Pourtant, les physiciens veulent vérifier si ces petites ondes sont là. Ces ondulations pourraient être produites par des événements violents au début de l’histoire de l’univers, tels que des transitions de phase, au cours desquelles le cosmos passe d’un état à un autre, un peu comme l’eau se condense de la vapeur en liquide. Une autre possibilité concerne les minuscules trous noirs primordiaux, trop petits pour être formés par des moyens standards, qui pourraient être nés dans l’univers primitif. La physique dans ces régimes est si mal comprise que « même chercher [les ondes gravitationnelles] et ne pas les trouver nous dirait quelque chose », dit Domcke.

Ces ondes gravitationnelles sont si mystérieuses que leurs techniques de détection sont également en suspens. Mais les longueurs d’onde sont suffisamment petites pour pouvoir être observées avec des expériences de haute précision à l’échelle du laboratoire, plutôt qu’avec d’énormes détecteurs.

Les scientifiques pourraient même être en mesure de réutiliser les données d’expériences conçues avec d’autres objectifs en tête. Lorsque les ondes gravitationnelles rencontrent des champs électromagnétiques, les ondulations peuvent se comporter de manière similaire à d’hypothétiques particules subatomiques appelées axions (SN : 17/03/22). Ainsi, les expériences recherchant ces particules pourraient également révéler des mini-ondes gravitationnelles.

Les ondes gravitationnelles se présentent dans un spectre de longueurs d'onde plus courtes et plus longues. Chaque plage de longueurs d'onde est générée par différentes sources. Les pulsars et les étoiles explosives, ou supernovas, génèrent des ondulations de courte longueur d'onde. D’autres ondes sont produites par des paires d’étoiles à neutrons ou par des paires de trous noirs de masse stellaire, dont la masse est inférieure à 100 fois celle du soleil. Des longueurs d’onde encore plus longues sont générées par des paires de trous noirs supermassifs.

Différentes longueurs d'onde peuvent être repérées à l'aide de différents types de détecteurs, notamment des détecteurs au sol tels que LIGO, des détecteurs spatiaux tels que LISA et des mesures d'impulsions d'étoiles mortes appelées pulsars. Des longueurs d’onde particulièrement longues peuvent être détectées en étudiant la lumière émise peu après le Big Bang, le fond diffus cosmologique. D'autres types de détecteurs (non illustrés) pourraient combler les lacunes.

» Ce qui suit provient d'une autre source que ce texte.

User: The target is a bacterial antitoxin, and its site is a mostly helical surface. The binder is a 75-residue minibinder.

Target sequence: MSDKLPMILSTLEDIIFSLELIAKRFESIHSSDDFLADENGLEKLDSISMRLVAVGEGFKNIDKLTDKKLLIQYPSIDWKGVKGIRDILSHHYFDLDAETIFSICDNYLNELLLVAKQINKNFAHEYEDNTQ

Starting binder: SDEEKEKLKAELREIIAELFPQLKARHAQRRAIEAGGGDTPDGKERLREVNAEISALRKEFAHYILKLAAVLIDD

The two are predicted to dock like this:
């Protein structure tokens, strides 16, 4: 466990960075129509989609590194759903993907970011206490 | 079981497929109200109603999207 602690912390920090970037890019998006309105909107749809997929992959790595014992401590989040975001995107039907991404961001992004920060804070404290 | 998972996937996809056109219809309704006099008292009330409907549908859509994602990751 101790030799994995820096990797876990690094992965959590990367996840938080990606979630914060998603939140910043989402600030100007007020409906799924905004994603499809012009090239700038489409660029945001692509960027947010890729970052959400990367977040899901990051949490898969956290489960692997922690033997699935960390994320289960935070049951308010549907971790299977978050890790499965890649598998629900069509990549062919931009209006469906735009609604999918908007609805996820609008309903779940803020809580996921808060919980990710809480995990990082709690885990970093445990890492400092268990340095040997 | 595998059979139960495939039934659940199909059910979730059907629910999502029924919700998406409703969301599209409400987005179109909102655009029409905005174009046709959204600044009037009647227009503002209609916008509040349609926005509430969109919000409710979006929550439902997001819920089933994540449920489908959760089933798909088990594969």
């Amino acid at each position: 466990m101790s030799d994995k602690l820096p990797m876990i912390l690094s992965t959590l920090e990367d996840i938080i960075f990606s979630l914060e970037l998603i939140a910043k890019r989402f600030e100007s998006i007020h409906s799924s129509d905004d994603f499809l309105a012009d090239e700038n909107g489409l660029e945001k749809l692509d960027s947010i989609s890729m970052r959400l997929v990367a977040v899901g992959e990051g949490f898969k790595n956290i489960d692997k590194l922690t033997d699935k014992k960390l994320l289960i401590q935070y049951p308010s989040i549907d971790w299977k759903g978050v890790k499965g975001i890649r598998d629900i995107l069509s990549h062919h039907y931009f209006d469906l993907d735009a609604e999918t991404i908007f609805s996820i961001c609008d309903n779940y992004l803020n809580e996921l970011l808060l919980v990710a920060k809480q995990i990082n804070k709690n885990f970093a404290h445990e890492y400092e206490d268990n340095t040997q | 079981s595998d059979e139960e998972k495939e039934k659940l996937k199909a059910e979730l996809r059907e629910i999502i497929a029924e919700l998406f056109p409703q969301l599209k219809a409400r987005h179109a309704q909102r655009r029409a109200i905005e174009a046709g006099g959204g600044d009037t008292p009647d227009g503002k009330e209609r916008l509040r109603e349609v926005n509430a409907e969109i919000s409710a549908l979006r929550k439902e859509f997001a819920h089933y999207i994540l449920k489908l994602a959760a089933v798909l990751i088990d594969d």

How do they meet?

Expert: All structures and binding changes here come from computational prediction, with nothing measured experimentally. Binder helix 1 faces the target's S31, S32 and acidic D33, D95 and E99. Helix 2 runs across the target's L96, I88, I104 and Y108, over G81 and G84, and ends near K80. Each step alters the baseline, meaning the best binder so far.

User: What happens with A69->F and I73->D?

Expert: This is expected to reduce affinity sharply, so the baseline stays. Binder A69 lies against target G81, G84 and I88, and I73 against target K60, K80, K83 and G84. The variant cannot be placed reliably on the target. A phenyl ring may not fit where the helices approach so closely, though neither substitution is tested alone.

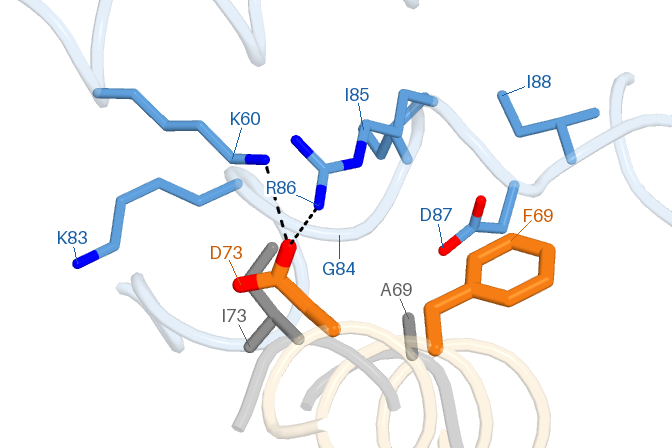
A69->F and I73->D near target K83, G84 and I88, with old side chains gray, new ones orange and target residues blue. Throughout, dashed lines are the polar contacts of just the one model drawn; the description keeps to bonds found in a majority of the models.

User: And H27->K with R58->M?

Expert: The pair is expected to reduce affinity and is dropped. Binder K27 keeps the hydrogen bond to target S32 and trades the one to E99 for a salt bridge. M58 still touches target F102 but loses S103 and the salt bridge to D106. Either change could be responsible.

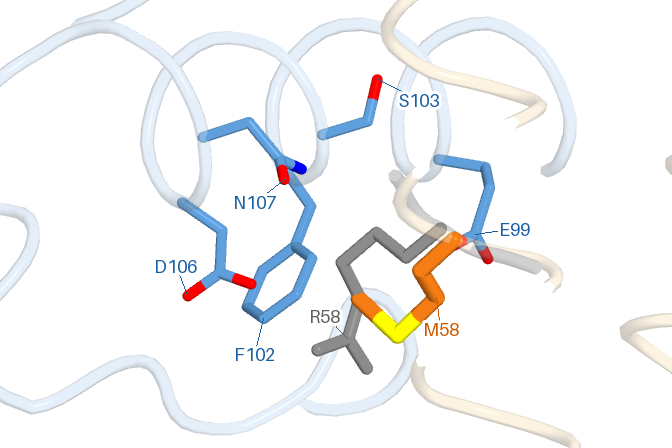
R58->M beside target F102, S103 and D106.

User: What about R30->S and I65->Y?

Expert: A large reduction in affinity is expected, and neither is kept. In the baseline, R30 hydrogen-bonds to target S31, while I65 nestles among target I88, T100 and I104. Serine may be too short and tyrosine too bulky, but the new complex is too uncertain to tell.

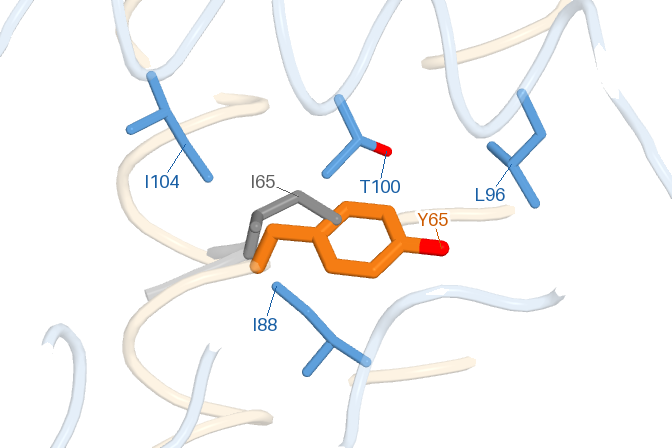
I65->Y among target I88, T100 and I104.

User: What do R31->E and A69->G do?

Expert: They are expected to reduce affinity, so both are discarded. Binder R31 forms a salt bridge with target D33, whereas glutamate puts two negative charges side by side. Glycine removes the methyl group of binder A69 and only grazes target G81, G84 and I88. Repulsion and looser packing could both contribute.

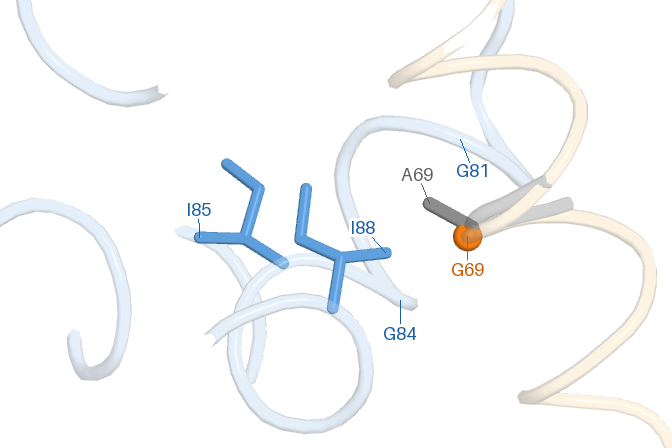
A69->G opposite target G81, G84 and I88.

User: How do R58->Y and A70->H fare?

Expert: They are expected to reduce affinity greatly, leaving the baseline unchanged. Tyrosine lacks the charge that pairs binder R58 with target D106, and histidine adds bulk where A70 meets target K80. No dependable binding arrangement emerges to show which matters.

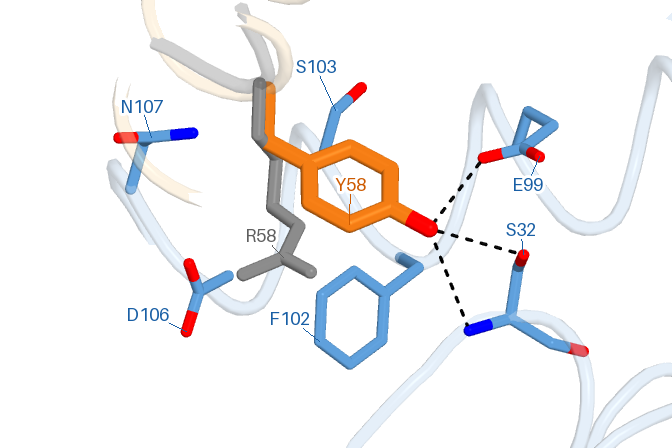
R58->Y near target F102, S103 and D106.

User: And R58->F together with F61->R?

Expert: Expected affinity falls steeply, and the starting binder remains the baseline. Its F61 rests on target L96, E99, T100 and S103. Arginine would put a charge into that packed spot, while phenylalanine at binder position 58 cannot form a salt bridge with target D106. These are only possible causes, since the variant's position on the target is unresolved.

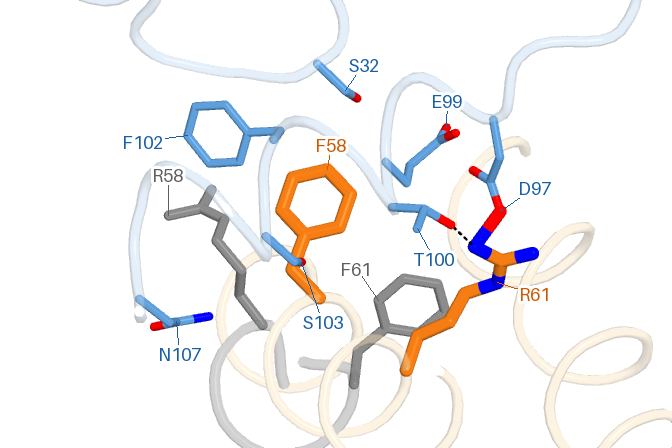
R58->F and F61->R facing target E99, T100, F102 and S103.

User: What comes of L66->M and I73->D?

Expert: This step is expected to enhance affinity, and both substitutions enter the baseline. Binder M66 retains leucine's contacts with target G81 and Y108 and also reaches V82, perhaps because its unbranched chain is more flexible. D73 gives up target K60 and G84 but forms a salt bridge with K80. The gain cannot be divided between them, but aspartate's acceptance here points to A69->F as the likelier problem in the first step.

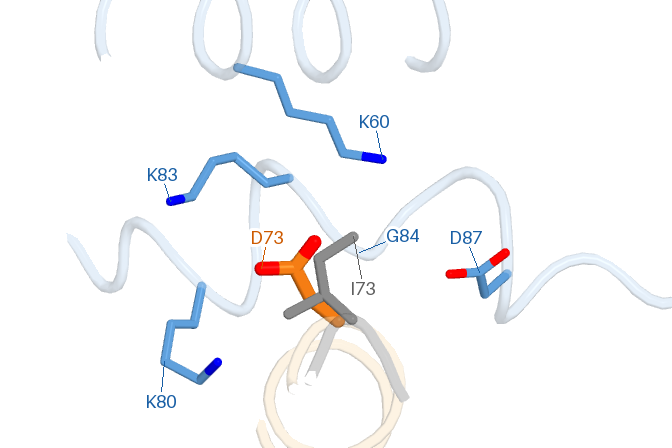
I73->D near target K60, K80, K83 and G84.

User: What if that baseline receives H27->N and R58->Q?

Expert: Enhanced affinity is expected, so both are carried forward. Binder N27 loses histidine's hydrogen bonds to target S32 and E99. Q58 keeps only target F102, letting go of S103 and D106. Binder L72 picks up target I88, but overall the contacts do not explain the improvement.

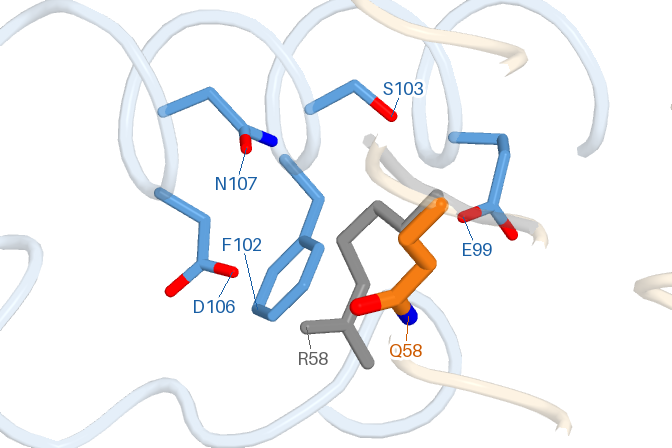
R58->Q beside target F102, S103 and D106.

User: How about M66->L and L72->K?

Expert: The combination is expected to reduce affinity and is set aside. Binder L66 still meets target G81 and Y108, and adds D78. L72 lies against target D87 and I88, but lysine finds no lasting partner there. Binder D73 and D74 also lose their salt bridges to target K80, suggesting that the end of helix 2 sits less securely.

Attraper des ondes gravitationnelles, c'est comme pagayer à contre-courant : un parcours difficile, mais qui en vaut la peine pour les vues panoramiques. "Les ondes gravitationnelles sont vraiment très difficiles à détecter", explique Hogan. Il a fallu des décennies de travail avant que LIGO ne repère ses premières houles, et il en va de même pour la technique de chronométrage des pulsars. Mais les astronomes ont immédiatement commencé à en récolter les fruits. "C'est une toute nouvelle vision de l'univers", dit Hogan.

Les ondes gravitationnelles ont déjà permis de confirmer la théorie de la relativité générale d'Einstein, de découvrir une nouvelle classe de trous noirs de masses moyennes et de démasquer les feux d'artifice qui se produisent lorsque deux objets ultradenses appelés étoiles à neutrons entrent en collision (SN : 11/02/16 ; SN : 9 /2/20 ; SN : 16/10/17).

Et il est encore tôt pour la détection des ondes gravitationnelles. Les scientifiques ne peuvent que deviner ce que les futurs détecteurs révéleront. "Il y a bien plus à découvrir", dit Hogan. "C'est forcément intéressant."